Nerves has thoroughly dated in its technology. Atomics again! This time artificial elements that are produced in reactors. Not the mingy power generators that the real future of the story fiddles around with, oh no, these produce transuranics and other wonderful isotopes. One of them takes an unexpected reaction path and decays into Isotope R, which is bound to decay in an unknown time into Mahler's Isotope, with complete breakdown in a billionth of a second, and goodbye continental USA, or at the least 50 miles of city. Dr Ferrell, the famous peerless surgeon is now a company doctor with National Atomics Products Co., Inc. He is training new doctor Jenkins. Together they face the sudden parade of injured and dead people resulting from the catastrophe. Bring in Dr Brown, Dr Jenkin's wife, a 'nursing doctor', Palmer the factory manager (in those days, it was acceptable for a factory manager to be a kind of hero), Hokusai and Jorgensen, the scientist with untimely appendicitis, and the technologist who alone can suggest what is to be done. Except that Jorgensen is one of those rescued, and near death. All now depends on Jenkins, who turns out to be the atomics-trained stepson of Kahler, the long-dead wizard of all things atomic. And Jenkins fears he is going to crack, with half the continent at stake. This story still has power due to the human angle. And given the recent scares in Fukushima, perhaps not so dated after all, in another way.

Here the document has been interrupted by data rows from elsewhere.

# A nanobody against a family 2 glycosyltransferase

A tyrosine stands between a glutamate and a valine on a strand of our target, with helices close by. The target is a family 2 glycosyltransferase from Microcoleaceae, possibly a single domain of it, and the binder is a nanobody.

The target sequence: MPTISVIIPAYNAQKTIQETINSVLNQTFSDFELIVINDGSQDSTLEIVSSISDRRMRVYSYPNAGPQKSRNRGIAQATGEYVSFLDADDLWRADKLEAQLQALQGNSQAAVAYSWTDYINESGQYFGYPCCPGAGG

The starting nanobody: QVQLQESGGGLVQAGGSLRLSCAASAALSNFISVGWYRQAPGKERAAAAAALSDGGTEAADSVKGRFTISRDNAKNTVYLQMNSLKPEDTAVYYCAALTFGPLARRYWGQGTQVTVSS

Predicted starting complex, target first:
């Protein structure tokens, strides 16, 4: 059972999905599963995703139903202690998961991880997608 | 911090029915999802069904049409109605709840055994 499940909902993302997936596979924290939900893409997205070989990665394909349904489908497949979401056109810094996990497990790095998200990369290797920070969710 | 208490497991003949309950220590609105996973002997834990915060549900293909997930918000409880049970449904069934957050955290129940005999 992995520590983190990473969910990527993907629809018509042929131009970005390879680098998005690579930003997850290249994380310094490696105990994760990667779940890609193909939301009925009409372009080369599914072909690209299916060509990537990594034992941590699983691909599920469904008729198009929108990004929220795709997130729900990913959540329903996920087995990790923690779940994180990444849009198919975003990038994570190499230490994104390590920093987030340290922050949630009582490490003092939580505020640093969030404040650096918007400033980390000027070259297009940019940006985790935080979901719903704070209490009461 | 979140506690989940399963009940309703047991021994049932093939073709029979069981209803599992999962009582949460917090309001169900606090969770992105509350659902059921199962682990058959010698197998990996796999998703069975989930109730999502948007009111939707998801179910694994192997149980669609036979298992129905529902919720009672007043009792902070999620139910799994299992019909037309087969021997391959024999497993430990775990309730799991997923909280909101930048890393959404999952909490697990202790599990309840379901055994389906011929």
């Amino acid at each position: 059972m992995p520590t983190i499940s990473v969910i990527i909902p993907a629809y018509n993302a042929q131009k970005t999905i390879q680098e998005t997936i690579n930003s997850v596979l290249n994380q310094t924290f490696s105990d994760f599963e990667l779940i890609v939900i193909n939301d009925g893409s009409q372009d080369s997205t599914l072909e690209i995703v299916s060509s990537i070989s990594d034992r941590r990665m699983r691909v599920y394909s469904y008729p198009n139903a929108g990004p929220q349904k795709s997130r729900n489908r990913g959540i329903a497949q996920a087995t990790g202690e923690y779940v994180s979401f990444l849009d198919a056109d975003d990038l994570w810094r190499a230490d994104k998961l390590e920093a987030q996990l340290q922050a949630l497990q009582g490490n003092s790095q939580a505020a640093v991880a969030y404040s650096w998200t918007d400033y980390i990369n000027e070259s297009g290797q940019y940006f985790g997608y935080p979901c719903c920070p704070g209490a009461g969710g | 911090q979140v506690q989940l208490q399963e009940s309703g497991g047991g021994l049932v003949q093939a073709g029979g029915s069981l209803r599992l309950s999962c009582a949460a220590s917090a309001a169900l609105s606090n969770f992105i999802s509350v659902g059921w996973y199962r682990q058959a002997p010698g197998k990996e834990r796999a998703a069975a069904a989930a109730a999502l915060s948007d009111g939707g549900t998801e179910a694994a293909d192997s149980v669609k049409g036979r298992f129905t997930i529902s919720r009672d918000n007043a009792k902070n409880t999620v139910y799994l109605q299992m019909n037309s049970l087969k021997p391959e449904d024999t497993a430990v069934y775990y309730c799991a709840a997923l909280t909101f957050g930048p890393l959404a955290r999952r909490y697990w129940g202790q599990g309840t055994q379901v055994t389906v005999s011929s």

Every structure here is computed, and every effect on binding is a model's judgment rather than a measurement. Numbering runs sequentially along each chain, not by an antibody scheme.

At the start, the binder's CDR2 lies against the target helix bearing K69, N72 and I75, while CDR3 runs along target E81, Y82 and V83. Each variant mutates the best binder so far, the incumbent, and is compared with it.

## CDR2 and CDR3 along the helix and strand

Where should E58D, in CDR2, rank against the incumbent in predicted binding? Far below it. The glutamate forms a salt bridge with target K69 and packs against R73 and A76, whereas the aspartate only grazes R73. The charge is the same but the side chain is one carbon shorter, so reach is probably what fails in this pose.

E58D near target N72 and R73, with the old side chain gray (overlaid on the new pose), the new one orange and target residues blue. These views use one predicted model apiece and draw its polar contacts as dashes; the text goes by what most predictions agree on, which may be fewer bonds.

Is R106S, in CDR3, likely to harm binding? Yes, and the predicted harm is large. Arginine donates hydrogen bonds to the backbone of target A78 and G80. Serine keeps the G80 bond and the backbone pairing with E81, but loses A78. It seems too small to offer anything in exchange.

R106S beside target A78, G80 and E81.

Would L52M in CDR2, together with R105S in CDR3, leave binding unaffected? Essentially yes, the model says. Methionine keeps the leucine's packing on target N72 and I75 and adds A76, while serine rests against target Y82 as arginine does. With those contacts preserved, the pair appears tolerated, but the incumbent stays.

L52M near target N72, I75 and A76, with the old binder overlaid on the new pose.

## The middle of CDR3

Last but not the least, the classic Killdozer! by Theodore Sturgeon. An ancient race wiped out all life using, among others, malevolent negatively charged gaseous entities inimical to all life (phew!). One of the more primitive of these was caught and stored in a neutronium box (warning: dated! Neutronium is too dense to do anything but sink to the centre of the Earth in this timeframe) and tossed around on magma until it finally ended up on an island where a team is sent to build an airfield. The high-tech bulldozer catches an edge of the grey stone in an ancient temple (ha!) and tears it open, releasing the entity--into the bulldozer. Which then proceeds to try and kill everyone on the island (warning: dated! Why only kill the humans?) A crackerjack suspense/adventure story, the original for the trope of the machine with a mind of its own. This and his other story Slow Sculpture have firmly fixed Theodore Sturgeon in my mind as one of the best sci fi authors ever.

A good, if highly dated, collection. Still enjoyable. Probably nudging 4 stars out of 5.